Reproduce precisely the lines between the start of the data below and the line with "structure tokens, strides", both included.
══ Data to examine
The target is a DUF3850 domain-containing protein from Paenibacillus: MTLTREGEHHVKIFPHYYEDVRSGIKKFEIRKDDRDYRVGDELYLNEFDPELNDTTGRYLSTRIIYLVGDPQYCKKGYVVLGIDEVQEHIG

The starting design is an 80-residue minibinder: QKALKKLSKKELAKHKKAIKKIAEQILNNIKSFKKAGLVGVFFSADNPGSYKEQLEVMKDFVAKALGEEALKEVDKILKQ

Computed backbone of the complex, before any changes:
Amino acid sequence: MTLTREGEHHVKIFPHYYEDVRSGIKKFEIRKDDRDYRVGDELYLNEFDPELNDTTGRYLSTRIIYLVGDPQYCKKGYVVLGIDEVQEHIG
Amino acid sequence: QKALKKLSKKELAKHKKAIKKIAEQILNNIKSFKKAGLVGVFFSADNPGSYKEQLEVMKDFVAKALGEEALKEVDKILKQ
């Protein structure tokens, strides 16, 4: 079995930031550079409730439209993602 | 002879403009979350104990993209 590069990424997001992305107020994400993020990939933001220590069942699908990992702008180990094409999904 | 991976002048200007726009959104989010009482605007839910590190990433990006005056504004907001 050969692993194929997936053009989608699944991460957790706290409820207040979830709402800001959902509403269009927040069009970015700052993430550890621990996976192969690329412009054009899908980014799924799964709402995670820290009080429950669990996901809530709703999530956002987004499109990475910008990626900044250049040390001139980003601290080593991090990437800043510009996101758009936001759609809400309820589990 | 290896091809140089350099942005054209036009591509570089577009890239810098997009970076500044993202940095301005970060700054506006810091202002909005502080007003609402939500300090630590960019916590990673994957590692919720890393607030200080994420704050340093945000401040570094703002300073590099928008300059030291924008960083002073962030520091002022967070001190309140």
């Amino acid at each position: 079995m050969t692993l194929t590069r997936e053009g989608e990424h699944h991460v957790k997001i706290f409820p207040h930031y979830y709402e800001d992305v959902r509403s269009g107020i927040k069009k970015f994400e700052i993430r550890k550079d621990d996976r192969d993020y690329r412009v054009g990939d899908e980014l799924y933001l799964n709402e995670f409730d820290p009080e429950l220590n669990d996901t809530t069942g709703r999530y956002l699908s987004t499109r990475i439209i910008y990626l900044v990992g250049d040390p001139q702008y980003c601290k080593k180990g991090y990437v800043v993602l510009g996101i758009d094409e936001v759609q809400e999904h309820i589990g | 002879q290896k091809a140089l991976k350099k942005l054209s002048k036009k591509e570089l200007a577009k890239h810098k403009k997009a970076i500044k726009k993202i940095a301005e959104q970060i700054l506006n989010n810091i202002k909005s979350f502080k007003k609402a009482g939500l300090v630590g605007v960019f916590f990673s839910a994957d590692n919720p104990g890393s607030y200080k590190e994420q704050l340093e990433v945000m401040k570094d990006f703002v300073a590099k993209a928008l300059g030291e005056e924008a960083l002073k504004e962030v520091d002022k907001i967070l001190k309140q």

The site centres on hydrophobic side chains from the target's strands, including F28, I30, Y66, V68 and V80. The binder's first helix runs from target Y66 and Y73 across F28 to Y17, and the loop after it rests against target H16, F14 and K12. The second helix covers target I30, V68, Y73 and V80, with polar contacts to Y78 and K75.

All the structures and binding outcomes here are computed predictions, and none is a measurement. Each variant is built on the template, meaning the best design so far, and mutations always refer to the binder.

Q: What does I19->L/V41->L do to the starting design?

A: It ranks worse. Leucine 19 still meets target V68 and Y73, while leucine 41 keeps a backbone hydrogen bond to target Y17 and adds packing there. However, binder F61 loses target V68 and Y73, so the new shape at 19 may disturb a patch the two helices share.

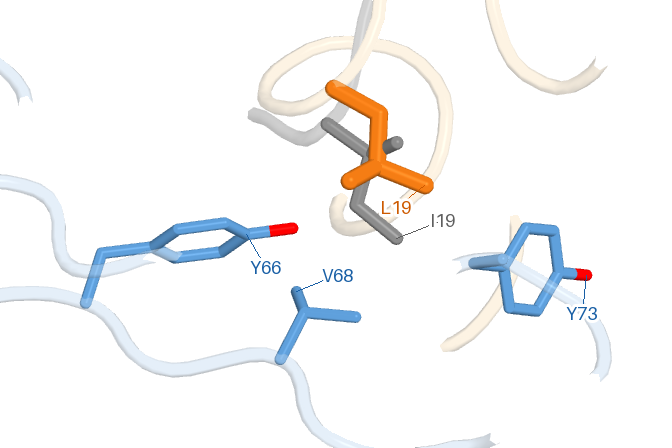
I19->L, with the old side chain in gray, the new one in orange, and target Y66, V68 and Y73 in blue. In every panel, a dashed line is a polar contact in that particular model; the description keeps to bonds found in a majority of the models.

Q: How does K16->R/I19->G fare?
════
→ Response below:
The target is a DUF3850 domain-containing protein from Paenibacillus: MTLTREGEHHVKIFPHYYEDVRSGIKKFEIRKDDRDYRVGDELYLNEFDPELNDTTGRYLSTRIIYLVGDPQYCKKGYVVLGIDEVQEHIG

The starting design is an 80-residue minibinder: QKALKKLSKKELAKHKKAIKKIAEQILNNIKSFKKAGLVGVFFSADNPGSYKEQLEVMKDFVAKALGEEALKEVDKILKQ

Computed backbone of the complex, before any changes:
Amino acid sequence: MTLTREGEHHVKIFPHYYEDVRSGIKKFEIRKDDRDYRVGDELYLNEFDPELNDTTGRYLSTRIIYLVGDPQYCKKGYVVLGIDEVQEHIG
Amino acid sequence: QKALKKLSKKELAKHKKAIKKIAEQILNNIKSFKKAGLVGVFFSADNPGSYKEQLEVMKDFVAKALGEEALKEVDKILKQ
């Protein structure tokens, strides 16, 4: 079995930031550079409730439209993602 | 002879403009979350104990993209 590069990424997001992305107020994400993020990939933001220590069942699908990992702008180990094409999904 | 991976002048200007726009959104989010009482605007839910590190990433990006005056504004907001 050969692993194929997936053009989608699944991460957790706290409820207040979830709402800001959902509403269009927040069009970015700052993430550890621990996976192969690329412009054009899908980014799924799964709402995670820290009080429950669990996901809530709703999530956002987004499109990475910008990626900044250049040390001139980003601290080593991090990437800043510009996101758009936001759609809400309820589990 | 290896091809140089350099942005054209036009591509570089577009890239810098997009970076500044993202940095301005970060700054506006810091202002909005502080007003609402939500300090630590960019916590990673994957590692919720890393607030200080994420704050340093945000401040570094703002300073590099928008300059030291924008960083002073962030520091002022967070001190309140």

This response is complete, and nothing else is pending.